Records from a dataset
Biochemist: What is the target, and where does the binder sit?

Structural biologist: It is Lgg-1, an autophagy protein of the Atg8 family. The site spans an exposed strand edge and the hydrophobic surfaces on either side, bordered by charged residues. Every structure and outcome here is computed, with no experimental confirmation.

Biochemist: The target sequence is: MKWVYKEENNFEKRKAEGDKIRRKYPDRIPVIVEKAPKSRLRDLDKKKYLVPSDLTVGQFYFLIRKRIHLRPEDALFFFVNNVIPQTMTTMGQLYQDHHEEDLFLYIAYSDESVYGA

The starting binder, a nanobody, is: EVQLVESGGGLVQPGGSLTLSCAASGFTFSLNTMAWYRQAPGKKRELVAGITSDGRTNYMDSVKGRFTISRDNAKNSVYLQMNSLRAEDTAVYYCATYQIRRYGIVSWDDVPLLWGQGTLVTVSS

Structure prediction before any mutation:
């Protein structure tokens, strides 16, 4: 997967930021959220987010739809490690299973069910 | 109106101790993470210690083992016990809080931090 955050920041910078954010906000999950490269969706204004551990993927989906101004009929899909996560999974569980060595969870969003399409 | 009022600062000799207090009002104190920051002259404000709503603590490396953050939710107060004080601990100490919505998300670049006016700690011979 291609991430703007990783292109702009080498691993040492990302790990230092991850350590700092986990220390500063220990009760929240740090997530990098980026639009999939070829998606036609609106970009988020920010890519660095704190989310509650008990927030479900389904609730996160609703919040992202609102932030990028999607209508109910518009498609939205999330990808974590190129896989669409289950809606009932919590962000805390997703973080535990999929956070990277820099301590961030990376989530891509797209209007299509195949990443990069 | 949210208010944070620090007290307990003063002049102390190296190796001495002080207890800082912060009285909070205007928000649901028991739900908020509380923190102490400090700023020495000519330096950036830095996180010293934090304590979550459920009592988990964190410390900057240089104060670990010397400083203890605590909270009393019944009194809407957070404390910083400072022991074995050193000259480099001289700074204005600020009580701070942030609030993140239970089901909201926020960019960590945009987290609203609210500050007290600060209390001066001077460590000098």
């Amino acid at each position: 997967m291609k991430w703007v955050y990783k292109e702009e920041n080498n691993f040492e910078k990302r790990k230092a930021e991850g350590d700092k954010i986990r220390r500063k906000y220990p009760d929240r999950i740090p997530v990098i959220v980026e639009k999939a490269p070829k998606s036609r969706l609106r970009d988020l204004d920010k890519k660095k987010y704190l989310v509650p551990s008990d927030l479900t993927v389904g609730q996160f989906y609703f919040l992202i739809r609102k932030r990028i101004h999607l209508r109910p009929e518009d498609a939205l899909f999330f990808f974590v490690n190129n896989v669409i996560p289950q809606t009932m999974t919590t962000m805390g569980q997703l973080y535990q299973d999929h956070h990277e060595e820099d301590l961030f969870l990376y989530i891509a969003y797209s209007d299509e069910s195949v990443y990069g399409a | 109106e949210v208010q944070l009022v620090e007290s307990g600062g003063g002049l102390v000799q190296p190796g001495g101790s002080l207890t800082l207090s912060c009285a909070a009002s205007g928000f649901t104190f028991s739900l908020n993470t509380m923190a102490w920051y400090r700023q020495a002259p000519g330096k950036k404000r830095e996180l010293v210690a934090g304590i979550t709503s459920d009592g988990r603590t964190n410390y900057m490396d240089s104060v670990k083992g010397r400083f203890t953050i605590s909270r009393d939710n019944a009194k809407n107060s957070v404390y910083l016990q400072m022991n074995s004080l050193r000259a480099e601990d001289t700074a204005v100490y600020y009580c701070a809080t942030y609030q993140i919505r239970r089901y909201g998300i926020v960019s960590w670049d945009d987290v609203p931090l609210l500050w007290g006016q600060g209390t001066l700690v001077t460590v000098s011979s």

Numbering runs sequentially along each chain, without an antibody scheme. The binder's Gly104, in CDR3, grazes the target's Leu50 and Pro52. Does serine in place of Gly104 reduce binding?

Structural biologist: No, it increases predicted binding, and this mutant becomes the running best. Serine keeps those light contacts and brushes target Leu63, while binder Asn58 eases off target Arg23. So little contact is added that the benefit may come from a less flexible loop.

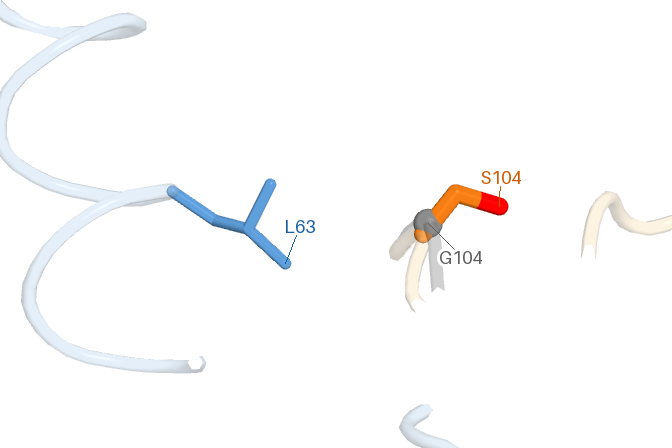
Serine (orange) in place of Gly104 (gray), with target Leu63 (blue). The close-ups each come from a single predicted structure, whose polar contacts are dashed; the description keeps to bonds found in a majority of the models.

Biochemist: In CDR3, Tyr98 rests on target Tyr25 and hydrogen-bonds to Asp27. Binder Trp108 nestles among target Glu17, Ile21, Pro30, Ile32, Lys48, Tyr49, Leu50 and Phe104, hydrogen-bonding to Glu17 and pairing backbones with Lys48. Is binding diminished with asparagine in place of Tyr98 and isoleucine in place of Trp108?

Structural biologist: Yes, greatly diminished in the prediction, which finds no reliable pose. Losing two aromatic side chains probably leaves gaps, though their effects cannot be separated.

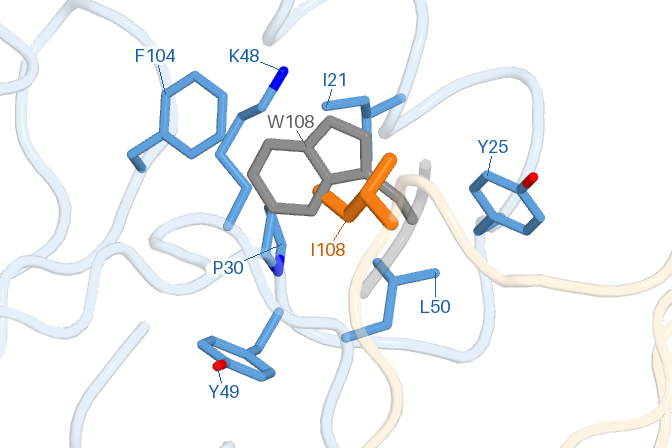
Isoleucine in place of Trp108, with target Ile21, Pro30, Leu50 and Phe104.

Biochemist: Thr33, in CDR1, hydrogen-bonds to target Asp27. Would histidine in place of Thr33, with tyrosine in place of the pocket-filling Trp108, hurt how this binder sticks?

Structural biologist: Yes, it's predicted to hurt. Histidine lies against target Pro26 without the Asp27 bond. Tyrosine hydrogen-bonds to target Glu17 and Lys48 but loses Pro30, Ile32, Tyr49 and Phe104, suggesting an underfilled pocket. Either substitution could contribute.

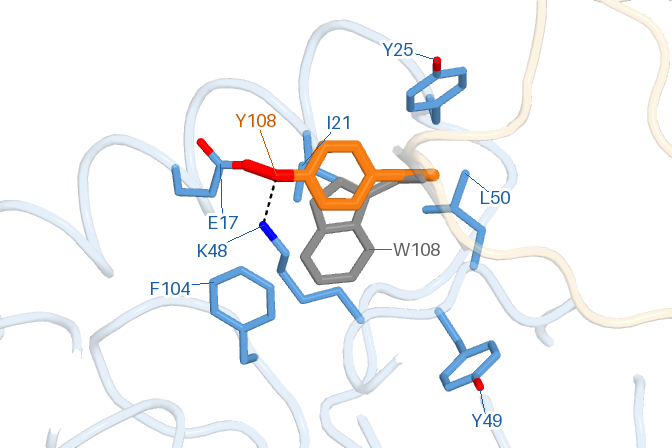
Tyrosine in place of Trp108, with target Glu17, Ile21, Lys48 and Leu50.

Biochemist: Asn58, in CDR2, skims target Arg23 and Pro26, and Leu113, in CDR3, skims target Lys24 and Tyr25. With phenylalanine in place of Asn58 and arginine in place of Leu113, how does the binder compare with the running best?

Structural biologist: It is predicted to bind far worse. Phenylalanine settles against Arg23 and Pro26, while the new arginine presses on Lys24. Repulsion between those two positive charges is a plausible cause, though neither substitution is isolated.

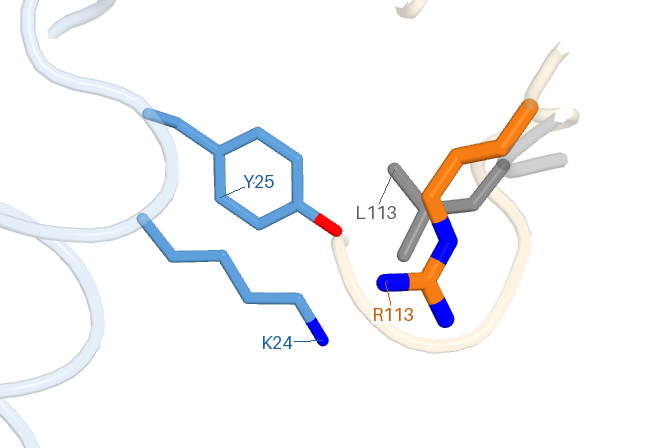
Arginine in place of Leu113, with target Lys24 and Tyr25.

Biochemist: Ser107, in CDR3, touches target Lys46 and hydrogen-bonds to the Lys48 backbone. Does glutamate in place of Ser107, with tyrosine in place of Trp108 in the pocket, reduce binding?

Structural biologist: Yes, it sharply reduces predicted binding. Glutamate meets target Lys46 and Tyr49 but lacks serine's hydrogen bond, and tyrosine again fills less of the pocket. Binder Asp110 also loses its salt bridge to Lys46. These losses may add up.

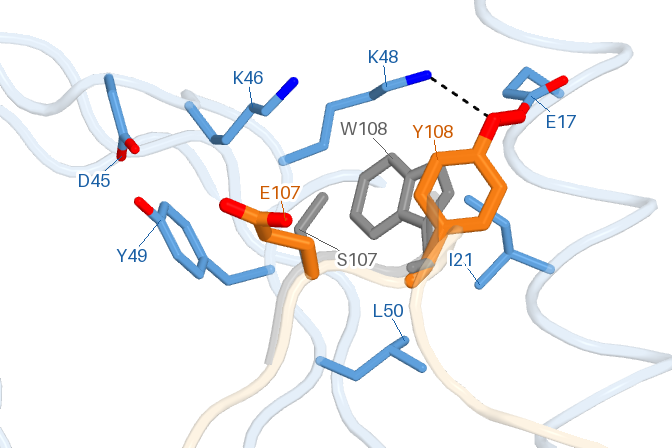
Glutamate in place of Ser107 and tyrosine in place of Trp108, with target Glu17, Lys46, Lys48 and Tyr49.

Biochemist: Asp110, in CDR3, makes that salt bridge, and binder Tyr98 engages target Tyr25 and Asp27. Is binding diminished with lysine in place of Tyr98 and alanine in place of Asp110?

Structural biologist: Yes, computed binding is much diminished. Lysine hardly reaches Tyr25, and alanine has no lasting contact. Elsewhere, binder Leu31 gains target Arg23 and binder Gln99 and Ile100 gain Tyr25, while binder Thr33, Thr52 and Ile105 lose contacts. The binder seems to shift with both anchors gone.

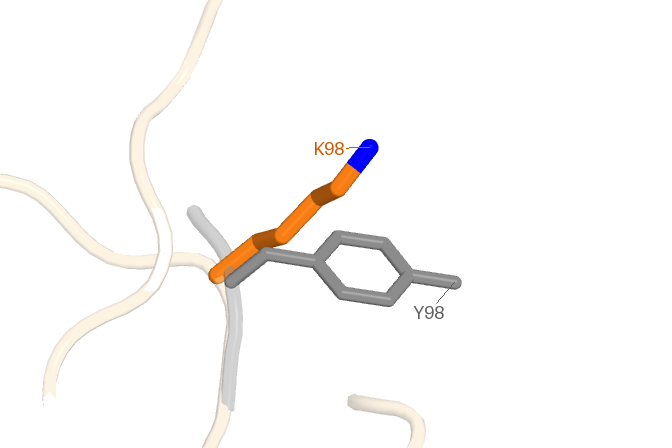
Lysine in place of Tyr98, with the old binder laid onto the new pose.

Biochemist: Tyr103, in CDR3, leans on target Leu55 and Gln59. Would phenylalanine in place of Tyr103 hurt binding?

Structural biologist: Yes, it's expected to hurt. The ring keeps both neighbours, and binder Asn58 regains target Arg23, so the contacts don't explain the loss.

- **DESCRIPTION OF THE TASK**: Gather all lines with the string "both" from the data.

- **SOLUTION TO THE EXERCISE**:
Structural biologist: Yes, computed binding is much diminished. Lysine hardly reaches Tyr25, and alanine has no lasting contact. Elsewhere, binder Leu31 gains target Arg23 and binder Gln99 and Ile100 gain Tyr25, while binder Thr33, Thr52 and Ile105 lose contacts. The binder seems to shift with both anchors gone.
Structural biologist: Yes, it's expected to hurt. The ring keeps both neighbours, and binder Asn58 regains target Arg23, so the contacts don't explain the loss.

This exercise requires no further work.